Interpretation of Will Clauses in Property Dispute

Delve into the legal intricacies of interpreting conflicting clauses in a Will in a recent property dispute case. The court’s analysis focused on the precedence of absolute rights over subsequent bequests, providing significant clarity on testamentary intentions and property ownership.
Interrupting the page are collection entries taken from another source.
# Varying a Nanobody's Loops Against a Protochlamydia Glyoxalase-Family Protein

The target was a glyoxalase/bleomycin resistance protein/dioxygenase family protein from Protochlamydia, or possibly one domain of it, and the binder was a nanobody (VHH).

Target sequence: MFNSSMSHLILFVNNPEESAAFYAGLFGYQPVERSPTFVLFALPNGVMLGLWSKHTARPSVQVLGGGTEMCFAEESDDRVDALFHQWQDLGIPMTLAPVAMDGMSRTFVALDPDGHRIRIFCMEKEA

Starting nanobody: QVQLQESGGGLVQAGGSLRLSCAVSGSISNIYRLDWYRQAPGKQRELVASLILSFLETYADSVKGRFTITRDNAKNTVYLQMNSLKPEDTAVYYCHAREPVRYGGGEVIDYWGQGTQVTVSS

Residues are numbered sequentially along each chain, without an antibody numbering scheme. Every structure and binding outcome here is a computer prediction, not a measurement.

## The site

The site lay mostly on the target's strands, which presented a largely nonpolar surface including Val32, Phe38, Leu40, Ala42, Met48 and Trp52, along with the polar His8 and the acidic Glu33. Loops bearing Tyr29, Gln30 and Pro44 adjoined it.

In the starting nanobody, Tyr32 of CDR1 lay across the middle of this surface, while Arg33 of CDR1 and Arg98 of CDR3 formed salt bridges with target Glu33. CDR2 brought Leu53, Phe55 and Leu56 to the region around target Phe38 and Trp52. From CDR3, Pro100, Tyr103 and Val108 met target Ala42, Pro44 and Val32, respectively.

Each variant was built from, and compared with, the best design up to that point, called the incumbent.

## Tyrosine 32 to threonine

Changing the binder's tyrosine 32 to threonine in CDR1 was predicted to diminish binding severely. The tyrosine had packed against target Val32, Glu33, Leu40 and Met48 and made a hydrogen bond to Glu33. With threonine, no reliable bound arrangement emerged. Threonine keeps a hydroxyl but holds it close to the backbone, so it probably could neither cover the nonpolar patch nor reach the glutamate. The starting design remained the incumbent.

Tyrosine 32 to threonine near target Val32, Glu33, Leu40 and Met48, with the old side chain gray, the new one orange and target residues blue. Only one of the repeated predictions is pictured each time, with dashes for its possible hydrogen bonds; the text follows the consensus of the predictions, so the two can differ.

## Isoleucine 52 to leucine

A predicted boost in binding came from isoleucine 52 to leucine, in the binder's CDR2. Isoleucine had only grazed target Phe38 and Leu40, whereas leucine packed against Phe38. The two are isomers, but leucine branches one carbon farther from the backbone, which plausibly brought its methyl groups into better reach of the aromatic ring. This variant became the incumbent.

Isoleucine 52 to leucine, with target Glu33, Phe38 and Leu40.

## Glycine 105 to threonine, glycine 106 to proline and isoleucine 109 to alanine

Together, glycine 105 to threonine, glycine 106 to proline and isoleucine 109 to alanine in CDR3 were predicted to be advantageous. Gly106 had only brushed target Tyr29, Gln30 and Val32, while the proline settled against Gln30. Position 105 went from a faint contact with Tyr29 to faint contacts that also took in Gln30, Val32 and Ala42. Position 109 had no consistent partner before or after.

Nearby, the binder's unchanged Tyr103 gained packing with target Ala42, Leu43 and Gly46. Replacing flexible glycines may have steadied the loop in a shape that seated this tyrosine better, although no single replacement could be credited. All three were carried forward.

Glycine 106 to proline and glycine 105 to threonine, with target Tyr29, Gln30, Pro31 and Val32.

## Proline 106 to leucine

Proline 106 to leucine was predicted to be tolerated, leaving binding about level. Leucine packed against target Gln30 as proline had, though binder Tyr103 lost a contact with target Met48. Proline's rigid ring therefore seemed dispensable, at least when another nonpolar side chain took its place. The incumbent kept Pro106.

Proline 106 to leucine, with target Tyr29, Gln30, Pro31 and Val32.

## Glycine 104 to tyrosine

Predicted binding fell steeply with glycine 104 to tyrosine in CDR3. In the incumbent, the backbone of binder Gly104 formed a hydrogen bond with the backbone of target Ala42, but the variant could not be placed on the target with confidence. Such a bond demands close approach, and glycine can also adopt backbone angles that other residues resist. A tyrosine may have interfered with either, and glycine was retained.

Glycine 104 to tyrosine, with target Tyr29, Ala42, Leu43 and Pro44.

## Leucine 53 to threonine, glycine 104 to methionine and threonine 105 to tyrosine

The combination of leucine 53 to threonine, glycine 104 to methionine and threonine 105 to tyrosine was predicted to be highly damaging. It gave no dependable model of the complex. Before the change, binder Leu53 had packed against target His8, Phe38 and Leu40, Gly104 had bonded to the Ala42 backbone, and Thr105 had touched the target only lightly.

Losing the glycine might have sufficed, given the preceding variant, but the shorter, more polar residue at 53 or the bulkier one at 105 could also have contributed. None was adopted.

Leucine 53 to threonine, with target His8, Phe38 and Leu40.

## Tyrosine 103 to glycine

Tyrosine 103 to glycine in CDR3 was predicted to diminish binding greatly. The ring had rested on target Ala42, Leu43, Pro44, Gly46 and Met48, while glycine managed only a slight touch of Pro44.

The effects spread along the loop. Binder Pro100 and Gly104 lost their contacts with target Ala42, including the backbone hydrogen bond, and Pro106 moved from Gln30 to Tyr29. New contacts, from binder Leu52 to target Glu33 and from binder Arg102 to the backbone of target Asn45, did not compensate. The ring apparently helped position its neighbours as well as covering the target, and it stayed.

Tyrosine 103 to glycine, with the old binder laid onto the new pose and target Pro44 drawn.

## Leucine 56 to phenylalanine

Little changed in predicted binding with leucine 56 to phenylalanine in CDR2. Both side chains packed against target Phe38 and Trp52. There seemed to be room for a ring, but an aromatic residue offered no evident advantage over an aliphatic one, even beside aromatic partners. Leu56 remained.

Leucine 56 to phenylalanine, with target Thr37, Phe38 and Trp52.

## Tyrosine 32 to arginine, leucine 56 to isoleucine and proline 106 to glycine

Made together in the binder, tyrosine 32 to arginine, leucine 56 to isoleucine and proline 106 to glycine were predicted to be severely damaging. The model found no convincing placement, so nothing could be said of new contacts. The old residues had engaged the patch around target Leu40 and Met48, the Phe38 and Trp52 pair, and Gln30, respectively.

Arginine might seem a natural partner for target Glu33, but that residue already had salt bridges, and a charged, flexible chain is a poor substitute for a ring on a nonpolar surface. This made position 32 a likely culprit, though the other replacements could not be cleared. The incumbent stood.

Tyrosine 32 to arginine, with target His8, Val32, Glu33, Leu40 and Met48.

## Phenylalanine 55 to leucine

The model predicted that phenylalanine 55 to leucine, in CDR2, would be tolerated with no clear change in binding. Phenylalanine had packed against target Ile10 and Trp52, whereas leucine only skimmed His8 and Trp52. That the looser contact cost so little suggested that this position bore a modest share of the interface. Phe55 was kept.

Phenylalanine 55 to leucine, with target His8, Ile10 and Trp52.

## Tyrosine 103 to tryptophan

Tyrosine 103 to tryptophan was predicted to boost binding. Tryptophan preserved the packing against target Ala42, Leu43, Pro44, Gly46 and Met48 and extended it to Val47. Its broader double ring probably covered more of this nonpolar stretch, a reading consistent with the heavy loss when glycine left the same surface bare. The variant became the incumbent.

Stay tuned to understand the complexities of legal interpretations in estate planning and property transfers.


  • The suit property was self-acquired by M. Srinivasa Murthy
  • M. Srinivasa Murthy passed away in 2002 leaving a Will dated 07.06.1995
  • The Will bequeathed the suit property to his wife, Nirmala Murthy, giving her a life interest
  • Nirmala Murthy executed a sale deed in 2004 to the Appellants for Rs. 16,42,000
  • The sale deed was paid in cash at the time of execution
  • Nirmala Murthy passed away during the court proceedings
  • Legal disputes arose regarding the sale deed and ownership of the property
  • The High Court confirmed that both children of Nirmala Murthy were entitled to a share in the sale proceeds if a sale was made by her.
  • Under the Will dated 07.06.1995, Nirmala Murthy had absolute rights to sell the property as long as it was done voluntarily.
  • There was no evidence of fraud or coercion in the execution of the sale deed by Nirmala Murthy.
  • The High Court upheld the Trial Court’s decision that Respondent No.1 was not bound by the sale deed, as it was against the testator’s intention and should have involved Respondent No.1’s consent.
  • The High Court partially allowed R.F.A. No. 1888/2011 by affirming that Respondent No.1 was not bound by the sale deed.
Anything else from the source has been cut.